<<<<
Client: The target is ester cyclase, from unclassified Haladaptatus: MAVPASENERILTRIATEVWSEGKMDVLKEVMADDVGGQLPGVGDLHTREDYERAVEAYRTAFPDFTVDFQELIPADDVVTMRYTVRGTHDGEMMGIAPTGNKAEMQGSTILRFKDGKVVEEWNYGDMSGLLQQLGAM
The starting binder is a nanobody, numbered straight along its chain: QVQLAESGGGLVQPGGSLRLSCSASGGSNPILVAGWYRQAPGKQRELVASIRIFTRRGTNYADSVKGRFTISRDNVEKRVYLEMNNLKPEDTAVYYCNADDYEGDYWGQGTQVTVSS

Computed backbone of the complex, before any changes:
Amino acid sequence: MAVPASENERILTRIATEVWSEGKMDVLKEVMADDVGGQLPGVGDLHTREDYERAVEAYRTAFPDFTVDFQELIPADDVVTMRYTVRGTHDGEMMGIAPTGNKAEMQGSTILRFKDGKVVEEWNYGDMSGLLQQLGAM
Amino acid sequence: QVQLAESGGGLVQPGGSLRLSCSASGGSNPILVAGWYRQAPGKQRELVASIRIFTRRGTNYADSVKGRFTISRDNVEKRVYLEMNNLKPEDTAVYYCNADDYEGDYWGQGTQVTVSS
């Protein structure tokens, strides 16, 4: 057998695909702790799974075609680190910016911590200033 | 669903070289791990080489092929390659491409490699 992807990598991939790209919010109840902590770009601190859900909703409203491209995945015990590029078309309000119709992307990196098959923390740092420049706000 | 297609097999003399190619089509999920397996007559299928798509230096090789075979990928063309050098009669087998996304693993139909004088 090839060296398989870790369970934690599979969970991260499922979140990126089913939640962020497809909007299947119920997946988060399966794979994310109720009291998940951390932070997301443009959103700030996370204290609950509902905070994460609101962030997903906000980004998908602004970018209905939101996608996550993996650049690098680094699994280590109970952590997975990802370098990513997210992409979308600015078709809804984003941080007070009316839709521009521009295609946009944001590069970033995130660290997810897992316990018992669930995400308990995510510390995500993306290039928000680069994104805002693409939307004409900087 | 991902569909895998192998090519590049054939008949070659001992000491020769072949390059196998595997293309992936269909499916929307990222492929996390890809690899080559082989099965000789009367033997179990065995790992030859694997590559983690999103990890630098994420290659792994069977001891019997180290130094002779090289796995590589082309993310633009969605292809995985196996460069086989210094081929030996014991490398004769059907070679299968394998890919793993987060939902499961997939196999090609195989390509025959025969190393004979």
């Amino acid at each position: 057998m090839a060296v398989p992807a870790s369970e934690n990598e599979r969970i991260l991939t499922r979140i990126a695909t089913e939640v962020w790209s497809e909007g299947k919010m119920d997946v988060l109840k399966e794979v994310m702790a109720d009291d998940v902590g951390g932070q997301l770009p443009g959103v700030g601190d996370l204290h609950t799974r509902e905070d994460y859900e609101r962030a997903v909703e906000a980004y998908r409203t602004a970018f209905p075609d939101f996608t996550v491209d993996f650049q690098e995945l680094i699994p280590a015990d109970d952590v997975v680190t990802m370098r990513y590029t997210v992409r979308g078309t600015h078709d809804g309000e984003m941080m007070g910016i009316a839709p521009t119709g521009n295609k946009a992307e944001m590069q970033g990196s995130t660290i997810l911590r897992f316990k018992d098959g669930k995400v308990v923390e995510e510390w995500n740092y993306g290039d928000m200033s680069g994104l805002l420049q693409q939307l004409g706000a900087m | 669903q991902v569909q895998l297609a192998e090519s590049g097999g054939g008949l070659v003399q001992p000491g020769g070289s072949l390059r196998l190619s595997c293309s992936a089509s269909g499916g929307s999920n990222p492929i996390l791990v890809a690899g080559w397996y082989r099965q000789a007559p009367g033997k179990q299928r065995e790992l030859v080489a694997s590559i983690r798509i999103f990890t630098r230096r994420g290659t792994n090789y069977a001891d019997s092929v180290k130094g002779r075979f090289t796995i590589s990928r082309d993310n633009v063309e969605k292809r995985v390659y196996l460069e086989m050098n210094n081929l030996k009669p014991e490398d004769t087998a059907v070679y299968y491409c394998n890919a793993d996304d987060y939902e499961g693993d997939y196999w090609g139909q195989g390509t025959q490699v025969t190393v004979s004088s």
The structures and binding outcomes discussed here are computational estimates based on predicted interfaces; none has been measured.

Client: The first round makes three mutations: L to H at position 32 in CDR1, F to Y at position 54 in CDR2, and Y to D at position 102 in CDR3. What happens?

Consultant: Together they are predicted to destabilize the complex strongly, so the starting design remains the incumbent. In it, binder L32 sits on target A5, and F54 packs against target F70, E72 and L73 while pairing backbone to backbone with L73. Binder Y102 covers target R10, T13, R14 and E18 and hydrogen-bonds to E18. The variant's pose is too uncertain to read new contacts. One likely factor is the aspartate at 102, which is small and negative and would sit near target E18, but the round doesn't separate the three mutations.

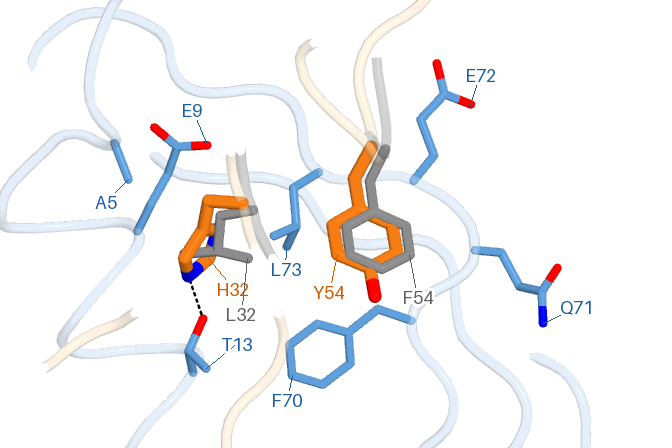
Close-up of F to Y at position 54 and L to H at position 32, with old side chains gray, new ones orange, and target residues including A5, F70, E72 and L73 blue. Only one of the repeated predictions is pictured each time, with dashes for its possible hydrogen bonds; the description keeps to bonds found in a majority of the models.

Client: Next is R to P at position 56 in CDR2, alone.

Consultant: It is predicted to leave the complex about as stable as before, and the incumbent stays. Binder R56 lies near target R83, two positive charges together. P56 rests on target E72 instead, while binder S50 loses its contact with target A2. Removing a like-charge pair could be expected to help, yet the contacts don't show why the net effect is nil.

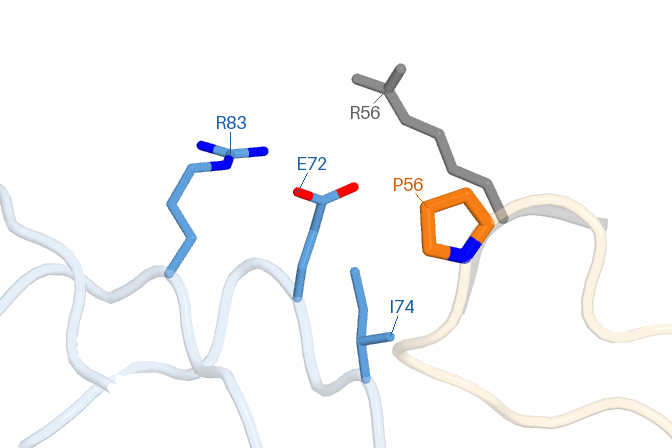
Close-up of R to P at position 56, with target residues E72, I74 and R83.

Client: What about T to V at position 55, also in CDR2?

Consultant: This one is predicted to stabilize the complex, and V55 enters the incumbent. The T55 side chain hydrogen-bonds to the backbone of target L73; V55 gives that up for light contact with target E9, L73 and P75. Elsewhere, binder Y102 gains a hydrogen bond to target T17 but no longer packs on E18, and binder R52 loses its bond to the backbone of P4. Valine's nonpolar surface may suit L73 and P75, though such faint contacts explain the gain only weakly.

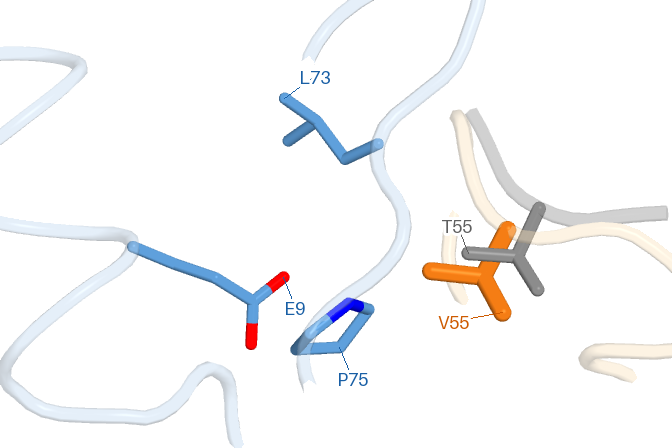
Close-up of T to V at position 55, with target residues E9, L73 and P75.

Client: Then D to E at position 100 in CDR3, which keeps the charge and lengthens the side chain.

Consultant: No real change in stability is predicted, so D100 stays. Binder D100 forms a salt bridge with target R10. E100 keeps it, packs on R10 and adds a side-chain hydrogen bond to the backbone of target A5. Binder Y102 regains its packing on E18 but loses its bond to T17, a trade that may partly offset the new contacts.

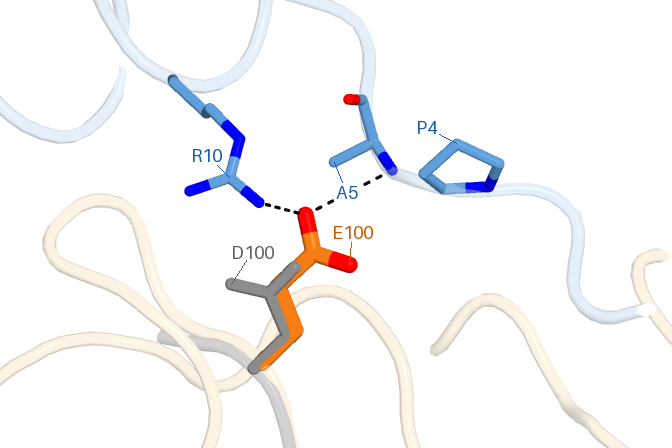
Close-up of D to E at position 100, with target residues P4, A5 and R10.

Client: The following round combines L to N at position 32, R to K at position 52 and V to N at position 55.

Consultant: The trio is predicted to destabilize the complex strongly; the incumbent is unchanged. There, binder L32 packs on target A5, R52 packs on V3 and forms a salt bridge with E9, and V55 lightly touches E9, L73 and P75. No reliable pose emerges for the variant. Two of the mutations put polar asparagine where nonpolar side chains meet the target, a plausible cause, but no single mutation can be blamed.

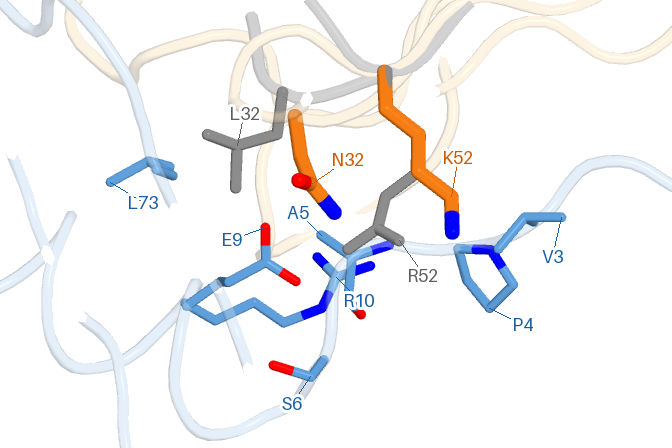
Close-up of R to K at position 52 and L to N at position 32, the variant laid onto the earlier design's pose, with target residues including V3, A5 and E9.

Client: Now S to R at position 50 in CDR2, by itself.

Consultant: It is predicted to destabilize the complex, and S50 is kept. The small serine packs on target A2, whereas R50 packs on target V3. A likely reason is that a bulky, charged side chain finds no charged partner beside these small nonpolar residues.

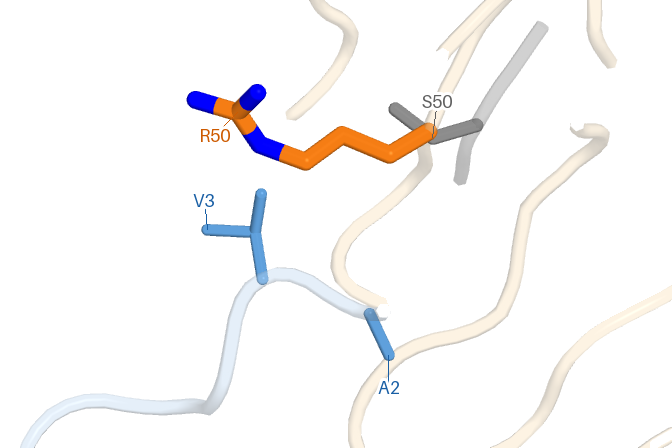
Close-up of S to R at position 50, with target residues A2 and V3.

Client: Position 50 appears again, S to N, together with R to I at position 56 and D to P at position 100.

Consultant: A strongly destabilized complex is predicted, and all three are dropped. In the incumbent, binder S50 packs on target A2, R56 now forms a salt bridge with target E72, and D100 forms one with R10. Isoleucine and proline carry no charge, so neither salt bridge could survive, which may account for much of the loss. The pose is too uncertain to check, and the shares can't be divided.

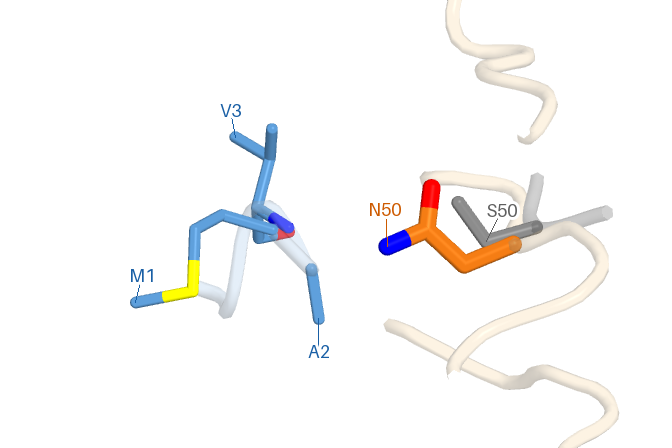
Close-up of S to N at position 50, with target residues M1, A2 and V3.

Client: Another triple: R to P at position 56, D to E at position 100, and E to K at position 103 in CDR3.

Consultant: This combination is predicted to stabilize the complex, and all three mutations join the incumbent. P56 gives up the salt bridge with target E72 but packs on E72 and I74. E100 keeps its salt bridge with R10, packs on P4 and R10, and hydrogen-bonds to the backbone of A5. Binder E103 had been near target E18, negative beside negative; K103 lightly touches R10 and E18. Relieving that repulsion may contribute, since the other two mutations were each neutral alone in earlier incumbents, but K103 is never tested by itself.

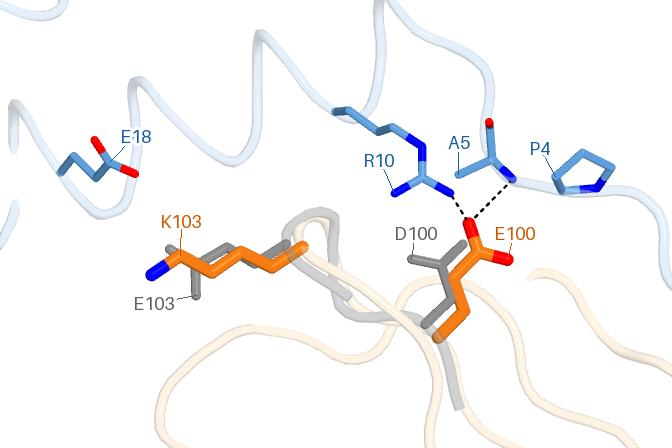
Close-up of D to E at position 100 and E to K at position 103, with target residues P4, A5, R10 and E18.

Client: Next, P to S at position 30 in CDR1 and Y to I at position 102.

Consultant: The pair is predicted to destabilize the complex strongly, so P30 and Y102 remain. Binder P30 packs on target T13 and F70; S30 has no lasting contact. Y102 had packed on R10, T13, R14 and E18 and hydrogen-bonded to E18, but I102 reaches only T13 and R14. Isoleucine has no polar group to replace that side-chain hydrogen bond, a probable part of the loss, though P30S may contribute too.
>>>>
**Exercise requirements:**
Lines that hold the word "sequence" are the ones to copy from the entries above.

**Exercise response:**
Amino acid sequence: MAVPASENERILTRIATEVWSEGKMDVLKEVMADDVGGQLPGVGDLHTREDYERAVEAYRTAFPDFTVDFQELIPADDVVTMRYTVRGTHDGEMMGIAPTGNKAEMQGSTILRFKDGKVVEEWNYGDMSGLLQQLGAM
Amino acid sequence: QVQLAESGGGLVQPGGSLRLSCSASGGSNPILVAGWYRQAPGKQRELVASIRIFTRRGTNYADSVKGRFTISRDNVEKRVYLEMNNLKPEDTAVYYCNADDYEGDYWGQGTQVTVSS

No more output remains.